### What the task requires:
I need the lines below from the one with "T51 lies in" down to the one with "## 7. F15→Q + V40→W" reproduced exactly, both ends included, and nothing else.

### Data:
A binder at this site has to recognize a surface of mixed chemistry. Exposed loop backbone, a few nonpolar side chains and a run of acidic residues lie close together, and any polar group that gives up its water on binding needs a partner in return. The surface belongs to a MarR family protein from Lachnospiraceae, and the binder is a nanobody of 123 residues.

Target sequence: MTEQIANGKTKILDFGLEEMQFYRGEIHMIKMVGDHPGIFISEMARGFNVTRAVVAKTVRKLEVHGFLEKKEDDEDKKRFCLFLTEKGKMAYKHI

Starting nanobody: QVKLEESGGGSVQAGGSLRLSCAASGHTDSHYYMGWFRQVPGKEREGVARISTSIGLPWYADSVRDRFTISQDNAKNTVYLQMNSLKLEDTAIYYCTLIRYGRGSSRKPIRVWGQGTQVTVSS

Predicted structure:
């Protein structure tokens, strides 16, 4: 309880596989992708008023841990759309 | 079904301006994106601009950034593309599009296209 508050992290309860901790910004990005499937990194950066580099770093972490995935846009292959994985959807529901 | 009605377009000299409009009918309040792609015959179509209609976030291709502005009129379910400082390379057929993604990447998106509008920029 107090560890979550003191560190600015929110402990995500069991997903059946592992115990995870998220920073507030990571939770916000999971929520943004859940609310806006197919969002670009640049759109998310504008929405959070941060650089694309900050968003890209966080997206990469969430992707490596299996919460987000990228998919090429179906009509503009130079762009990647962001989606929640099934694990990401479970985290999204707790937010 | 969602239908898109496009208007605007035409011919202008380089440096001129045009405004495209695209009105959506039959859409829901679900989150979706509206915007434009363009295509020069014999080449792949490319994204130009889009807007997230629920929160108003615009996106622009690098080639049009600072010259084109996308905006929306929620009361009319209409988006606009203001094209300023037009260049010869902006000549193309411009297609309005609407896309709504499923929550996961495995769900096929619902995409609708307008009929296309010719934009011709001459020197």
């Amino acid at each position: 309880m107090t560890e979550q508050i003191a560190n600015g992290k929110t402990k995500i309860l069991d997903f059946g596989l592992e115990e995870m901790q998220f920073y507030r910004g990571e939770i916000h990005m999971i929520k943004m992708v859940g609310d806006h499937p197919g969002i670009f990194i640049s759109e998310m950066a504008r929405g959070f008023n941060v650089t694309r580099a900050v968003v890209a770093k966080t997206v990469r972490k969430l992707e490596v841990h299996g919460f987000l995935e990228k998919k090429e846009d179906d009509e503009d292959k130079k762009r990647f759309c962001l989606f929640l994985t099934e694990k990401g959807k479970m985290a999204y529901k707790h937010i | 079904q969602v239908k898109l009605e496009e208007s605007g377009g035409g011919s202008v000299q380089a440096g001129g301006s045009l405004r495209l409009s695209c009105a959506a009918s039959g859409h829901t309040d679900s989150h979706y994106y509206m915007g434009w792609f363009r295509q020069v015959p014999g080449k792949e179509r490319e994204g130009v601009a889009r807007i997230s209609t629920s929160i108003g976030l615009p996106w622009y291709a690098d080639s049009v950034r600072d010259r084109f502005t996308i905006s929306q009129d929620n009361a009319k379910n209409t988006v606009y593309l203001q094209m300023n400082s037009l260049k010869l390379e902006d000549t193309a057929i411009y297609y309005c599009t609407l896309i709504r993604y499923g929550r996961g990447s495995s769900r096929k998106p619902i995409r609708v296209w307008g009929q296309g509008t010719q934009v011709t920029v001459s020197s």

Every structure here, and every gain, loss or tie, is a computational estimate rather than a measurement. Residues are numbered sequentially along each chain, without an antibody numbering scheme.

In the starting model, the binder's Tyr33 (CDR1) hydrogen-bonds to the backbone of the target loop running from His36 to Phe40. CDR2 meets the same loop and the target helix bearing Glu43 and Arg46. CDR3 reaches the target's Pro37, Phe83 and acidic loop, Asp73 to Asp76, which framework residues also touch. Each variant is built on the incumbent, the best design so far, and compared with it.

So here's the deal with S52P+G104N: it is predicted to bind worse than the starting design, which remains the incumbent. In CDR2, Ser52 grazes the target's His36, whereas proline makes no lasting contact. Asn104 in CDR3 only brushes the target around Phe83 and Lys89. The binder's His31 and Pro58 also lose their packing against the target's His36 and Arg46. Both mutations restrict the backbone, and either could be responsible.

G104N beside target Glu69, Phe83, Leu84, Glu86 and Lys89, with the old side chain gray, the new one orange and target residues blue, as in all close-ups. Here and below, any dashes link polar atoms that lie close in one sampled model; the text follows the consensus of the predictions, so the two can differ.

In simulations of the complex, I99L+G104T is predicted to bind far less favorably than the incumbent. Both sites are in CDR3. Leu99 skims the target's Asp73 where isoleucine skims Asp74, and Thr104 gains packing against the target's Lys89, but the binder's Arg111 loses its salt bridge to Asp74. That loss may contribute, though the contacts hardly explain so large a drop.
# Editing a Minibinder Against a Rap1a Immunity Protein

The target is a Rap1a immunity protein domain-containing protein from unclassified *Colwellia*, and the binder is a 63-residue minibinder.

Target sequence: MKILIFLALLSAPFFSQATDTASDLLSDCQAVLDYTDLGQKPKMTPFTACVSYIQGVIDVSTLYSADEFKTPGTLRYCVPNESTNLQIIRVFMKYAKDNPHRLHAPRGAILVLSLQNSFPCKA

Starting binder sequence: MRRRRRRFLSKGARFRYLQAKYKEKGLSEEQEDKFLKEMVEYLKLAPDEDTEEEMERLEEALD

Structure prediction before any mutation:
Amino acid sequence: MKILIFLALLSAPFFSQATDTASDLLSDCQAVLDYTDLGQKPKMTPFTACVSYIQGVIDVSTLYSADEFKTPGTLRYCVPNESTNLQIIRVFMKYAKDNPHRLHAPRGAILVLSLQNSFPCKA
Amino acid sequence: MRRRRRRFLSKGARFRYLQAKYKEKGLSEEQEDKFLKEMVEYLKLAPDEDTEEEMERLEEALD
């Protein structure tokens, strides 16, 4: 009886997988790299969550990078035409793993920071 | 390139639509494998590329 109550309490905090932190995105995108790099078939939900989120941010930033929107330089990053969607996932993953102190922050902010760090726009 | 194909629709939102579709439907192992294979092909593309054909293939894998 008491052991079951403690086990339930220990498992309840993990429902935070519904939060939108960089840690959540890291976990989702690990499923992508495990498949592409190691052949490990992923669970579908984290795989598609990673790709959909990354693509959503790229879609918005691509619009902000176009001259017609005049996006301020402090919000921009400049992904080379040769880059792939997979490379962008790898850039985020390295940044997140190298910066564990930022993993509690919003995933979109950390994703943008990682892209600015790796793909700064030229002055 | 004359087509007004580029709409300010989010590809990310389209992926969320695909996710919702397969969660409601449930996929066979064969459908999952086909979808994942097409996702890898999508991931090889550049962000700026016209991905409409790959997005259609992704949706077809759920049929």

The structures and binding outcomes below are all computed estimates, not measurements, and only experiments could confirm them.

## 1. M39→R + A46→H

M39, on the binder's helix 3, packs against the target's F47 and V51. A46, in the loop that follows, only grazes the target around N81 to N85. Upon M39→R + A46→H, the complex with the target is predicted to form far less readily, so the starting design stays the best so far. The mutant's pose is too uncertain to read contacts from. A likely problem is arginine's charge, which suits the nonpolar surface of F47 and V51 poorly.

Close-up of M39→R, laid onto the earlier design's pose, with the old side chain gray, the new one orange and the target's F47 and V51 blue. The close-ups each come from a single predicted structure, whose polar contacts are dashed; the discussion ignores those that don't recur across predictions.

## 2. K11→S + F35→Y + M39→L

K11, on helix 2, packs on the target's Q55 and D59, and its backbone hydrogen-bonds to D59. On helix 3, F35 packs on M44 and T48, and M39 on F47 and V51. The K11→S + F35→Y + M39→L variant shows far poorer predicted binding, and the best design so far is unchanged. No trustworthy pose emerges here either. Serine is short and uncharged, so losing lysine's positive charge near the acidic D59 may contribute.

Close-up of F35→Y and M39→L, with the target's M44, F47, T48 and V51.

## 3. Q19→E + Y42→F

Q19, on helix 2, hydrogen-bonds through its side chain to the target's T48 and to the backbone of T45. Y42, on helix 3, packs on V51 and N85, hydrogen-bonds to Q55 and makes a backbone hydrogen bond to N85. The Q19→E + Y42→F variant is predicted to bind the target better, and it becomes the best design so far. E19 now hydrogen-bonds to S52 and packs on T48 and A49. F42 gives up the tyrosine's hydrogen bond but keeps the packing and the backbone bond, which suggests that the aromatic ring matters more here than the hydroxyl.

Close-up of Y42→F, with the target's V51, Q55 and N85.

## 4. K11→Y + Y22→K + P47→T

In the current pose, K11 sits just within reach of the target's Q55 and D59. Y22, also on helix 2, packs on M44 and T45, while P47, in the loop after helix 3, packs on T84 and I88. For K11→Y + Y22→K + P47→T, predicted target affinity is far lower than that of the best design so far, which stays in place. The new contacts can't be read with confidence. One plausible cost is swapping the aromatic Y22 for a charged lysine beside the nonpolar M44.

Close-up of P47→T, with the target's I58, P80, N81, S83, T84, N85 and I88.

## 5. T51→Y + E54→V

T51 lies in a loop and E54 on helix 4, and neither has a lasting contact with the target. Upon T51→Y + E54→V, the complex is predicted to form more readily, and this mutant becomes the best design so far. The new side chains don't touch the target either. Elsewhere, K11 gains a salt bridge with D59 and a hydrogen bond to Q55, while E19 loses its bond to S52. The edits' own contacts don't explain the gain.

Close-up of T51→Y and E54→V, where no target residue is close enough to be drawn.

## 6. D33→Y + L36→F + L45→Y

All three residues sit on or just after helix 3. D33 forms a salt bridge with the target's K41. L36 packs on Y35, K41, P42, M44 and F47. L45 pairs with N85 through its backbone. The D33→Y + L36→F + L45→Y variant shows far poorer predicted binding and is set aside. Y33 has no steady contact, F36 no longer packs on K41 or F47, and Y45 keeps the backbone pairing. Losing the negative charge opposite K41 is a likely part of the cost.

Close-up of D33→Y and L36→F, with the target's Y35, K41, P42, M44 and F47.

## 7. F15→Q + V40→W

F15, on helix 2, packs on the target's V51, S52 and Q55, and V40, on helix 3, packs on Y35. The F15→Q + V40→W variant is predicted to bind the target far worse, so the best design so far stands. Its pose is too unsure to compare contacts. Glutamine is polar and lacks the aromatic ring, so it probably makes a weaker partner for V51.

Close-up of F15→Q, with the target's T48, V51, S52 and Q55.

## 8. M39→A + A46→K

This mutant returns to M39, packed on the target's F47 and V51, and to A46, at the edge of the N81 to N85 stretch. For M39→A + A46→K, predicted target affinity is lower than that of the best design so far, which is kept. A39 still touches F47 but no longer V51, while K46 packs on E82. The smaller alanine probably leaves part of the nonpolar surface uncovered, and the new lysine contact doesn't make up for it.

### Answer space:
T51 lies in a loop and E54 on helix 4, and neither has a lasting contact with the target. Upon T51→Y + E54→V, the complex is predicted to form more readily, and this mutant becomes the best design so far. The new side chains don't touch the target either. Elsewhere, K11 gains a salt bridge with D59 and a hydrogen bond to Q55, while E19 loses its bond to S52. The edits' own contacts don't explain the gain.

Close-up of T51→Y and E54→V, where no target residue is close enough to be drawn.

## 6. D33→Y + L36→F + L45→Y

All three residues sit on or just after helix 3. D33 forms a salt bridge with the target's K41. L36 packs on Y35, K41, P42, M44 and F47. L45 pairs with N85 through its backbone. The D33→Y + L36→F + L45→Y variant shows far poorer predicted binding and is set aside. Y33 has no steady contact, F36 no longer packs on K41 or F47, and Y45 keeps the backbone pairing. Losing the negative charge opposite K41 is a likely part of the cost.

Close-up of D33→Y and L36→F, with the target's Y35, K41, P42, M44 and F47.

## 7. F15→Q + V40→W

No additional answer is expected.